# EXERCISE DETAILS
Return, with both end lines included, exactly what the data below holds from the line with "V30I lengthened the" through the line with "Y32R and R101W", though not the pictures.

# INPUT
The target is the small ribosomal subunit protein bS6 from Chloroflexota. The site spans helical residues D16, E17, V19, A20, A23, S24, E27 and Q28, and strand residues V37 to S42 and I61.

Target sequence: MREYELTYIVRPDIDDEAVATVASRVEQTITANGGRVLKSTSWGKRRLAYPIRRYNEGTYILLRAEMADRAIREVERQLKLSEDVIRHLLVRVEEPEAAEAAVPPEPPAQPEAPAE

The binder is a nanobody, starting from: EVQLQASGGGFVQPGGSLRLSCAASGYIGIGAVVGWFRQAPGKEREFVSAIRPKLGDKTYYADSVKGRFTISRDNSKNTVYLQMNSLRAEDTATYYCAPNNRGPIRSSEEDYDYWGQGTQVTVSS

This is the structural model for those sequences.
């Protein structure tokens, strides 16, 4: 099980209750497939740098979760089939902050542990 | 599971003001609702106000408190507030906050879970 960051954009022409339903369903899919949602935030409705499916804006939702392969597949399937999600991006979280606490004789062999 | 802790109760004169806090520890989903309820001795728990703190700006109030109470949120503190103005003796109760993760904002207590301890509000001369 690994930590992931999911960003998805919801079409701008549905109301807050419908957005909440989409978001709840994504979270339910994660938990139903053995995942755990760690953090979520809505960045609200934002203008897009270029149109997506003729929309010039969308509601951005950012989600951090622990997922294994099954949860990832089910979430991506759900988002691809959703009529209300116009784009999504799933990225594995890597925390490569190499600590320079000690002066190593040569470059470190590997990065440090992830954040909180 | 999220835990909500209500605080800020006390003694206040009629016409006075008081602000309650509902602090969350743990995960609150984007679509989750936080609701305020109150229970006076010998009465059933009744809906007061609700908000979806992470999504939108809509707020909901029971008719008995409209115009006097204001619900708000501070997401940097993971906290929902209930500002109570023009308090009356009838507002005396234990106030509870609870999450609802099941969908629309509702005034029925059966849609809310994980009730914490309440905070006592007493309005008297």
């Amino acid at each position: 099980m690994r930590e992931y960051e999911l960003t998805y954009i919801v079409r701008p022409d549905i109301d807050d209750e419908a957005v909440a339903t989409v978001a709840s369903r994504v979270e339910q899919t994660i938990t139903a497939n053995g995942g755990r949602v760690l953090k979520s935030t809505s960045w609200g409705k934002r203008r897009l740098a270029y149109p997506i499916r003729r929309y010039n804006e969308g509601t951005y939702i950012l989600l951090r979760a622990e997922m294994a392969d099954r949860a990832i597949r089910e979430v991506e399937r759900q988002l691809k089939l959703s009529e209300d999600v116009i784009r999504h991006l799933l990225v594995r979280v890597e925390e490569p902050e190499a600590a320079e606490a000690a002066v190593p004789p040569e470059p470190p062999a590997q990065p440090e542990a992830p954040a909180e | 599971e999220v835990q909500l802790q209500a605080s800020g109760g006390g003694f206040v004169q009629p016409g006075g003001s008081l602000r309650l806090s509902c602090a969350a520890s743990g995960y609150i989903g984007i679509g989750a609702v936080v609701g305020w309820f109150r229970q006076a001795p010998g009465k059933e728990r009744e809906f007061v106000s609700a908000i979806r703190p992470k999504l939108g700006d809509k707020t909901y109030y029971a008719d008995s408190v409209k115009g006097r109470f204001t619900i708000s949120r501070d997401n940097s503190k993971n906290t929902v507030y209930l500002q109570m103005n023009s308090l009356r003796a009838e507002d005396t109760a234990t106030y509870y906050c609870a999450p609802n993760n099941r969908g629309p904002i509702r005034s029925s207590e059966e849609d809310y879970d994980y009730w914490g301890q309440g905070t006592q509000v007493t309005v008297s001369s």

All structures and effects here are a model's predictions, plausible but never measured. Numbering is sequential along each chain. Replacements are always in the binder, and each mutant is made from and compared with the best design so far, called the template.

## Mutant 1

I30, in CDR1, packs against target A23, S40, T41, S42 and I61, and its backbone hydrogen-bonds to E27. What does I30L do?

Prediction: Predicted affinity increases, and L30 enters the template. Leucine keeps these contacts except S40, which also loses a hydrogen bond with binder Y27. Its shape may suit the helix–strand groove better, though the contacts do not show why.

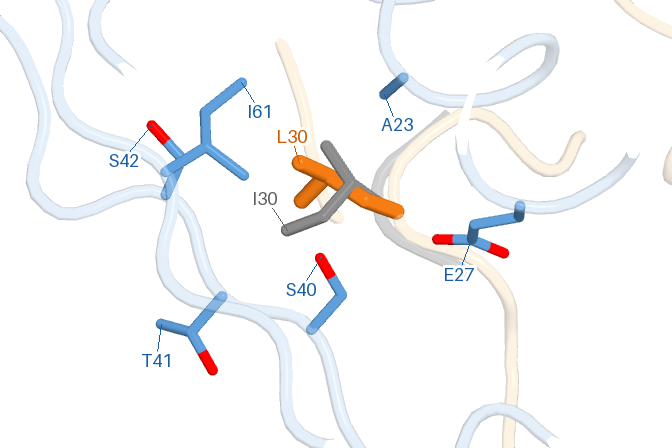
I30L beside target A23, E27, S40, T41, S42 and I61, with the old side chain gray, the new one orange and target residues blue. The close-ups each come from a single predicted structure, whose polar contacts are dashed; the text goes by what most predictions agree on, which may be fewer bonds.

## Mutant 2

* * *

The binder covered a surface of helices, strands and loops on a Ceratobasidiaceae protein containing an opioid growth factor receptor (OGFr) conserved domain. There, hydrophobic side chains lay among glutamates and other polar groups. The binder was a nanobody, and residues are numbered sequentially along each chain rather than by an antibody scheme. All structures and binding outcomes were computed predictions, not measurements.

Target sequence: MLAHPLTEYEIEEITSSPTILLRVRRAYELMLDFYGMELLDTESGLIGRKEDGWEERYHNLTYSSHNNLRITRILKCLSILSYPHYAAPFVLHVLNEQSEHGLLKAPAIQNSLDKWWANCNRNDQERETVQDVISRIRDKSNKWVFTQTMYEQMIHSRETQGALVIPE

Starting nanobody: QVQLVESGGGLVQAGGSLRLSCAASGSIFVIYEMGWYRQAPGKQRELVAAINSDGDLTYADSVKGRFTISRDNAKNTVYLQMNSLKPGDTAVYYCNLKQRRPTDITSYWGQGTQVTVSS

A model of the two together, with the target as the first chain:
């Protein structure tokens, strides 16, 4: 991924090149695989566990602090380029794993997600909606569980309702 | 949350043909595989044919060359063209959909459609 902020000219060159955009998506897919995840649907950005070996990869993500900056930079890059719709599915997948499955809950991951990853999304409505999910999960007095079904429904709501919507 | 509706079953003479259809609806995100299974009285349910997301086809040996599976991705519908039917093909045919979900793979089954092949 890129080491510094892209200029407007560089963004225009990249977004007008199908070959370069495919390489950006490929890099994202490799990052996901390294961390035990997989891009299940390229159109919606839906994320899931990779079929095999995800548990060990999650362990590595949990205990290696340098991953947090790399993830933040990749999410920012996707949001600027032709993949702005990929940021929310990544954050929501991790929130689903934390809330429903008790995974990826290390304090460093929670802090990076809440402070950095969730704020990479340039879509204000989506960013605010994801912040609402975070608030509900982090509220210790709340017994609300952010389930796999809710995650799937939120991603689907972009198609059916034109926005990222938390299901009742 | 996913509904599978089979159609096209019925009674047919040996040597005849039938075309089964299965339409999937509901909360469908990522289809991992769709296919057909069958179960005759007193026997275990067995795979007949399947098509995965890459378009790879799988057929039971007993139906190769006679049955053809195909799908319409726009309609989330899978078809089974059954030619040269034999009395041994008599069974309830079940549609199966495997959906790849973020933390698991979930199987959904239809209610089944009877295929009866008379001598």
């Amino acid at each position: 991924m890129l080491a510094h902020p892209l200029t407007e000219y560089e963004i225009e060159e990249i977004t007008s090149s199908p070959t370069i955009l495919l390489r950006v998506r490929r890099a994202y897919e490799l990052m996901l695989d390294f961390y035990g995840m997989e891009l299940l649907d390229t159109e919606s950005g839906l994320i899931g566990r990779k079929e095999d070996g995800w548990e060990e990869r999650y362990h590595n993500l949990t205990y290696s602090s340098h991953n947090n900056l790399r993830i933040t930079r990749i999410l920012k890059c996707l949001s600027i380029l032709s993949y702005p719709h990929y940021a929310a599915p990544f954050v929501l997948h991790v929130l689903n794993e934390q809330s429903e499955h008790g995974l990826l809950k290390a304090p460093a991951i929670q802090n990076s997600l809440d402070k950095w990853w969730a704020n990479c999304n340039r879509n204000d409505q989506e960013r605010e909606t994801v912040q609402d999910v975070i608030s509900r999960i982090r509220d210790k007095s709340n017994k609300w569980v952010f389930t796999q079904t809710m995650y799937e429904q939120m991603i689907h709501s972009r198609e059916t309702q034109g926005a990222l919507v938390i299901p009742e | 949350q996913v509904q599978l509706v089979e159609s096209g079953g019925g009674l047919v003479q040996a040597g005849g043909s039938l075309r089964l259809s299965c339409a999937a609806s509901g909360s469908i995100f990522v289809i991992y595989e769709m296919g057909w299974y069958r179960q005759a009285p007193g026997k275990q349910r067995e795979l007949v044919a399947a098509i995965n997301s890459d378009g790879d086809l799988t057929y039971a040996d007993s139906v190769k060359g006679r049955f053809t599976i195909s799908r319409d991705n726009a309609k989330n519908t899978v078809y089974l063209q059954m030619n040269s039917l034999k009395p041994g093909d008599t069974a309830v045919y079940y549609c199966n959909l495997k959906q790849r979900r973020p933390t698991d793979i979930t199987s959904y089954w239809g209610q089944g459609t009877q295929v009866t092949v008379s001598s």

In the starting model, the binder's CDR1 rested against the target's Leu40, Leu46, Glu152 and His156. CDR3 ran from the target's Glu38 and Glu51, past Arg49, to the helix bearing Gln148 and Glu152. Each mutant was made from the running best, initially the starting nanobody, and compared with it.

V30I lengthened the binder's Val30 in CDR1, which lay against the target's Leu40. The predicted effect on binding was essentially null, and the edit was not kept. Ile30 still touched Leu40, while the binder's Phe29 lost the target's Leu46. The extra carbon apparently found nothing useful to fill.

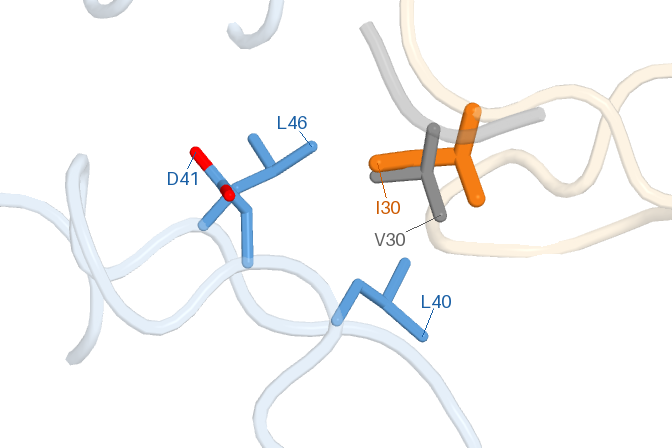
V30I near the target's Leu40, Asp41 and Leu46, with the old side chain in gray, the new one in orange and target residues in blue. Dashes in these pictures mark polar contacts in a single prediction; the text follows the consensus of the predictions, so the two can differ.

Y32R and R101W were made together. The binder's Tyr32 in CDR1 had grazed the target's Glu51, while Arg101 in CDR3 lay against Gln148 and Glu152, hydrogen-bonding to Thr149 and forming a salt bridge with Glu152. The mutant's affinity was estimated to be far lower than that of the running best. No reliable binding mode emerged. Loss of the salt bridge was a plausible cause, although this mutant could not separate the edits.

# RESPONSE BELOW
V30I lengthened the binder's Val30 in CDR1, which lay against the target's Leu40. The predicted effect on binding was essentially null, and the edit was not kept. Ile30 still touched Leu40, while the binder's Phe29 lost the target's Leu46. The extra carbon apparently found nothing useful to fill.

V30I near the target's Leu40, Asp41 and Leu46, with the old side chain in gray, the new one in orange and target residues in blue. Dashes in these pictures mark polar contacts in a single prediction; the text follows the consensus of the predictions, so the two can differ.

Y32R and R101W were made together. The binder's Tyr32 in CDR1 had grazed the target's Glu51, while Arg101 in CDR3 lay against Gln148 and Glu152, hydrogen-bonding to Thr149 and forming a salt bridge with Glu152. The mutant's affinity was estimated to be far lower than that of the running best. No reliable binding mode emerged. Loss of the salt bridge was a plausible cause, although this mutant could not separate the edits.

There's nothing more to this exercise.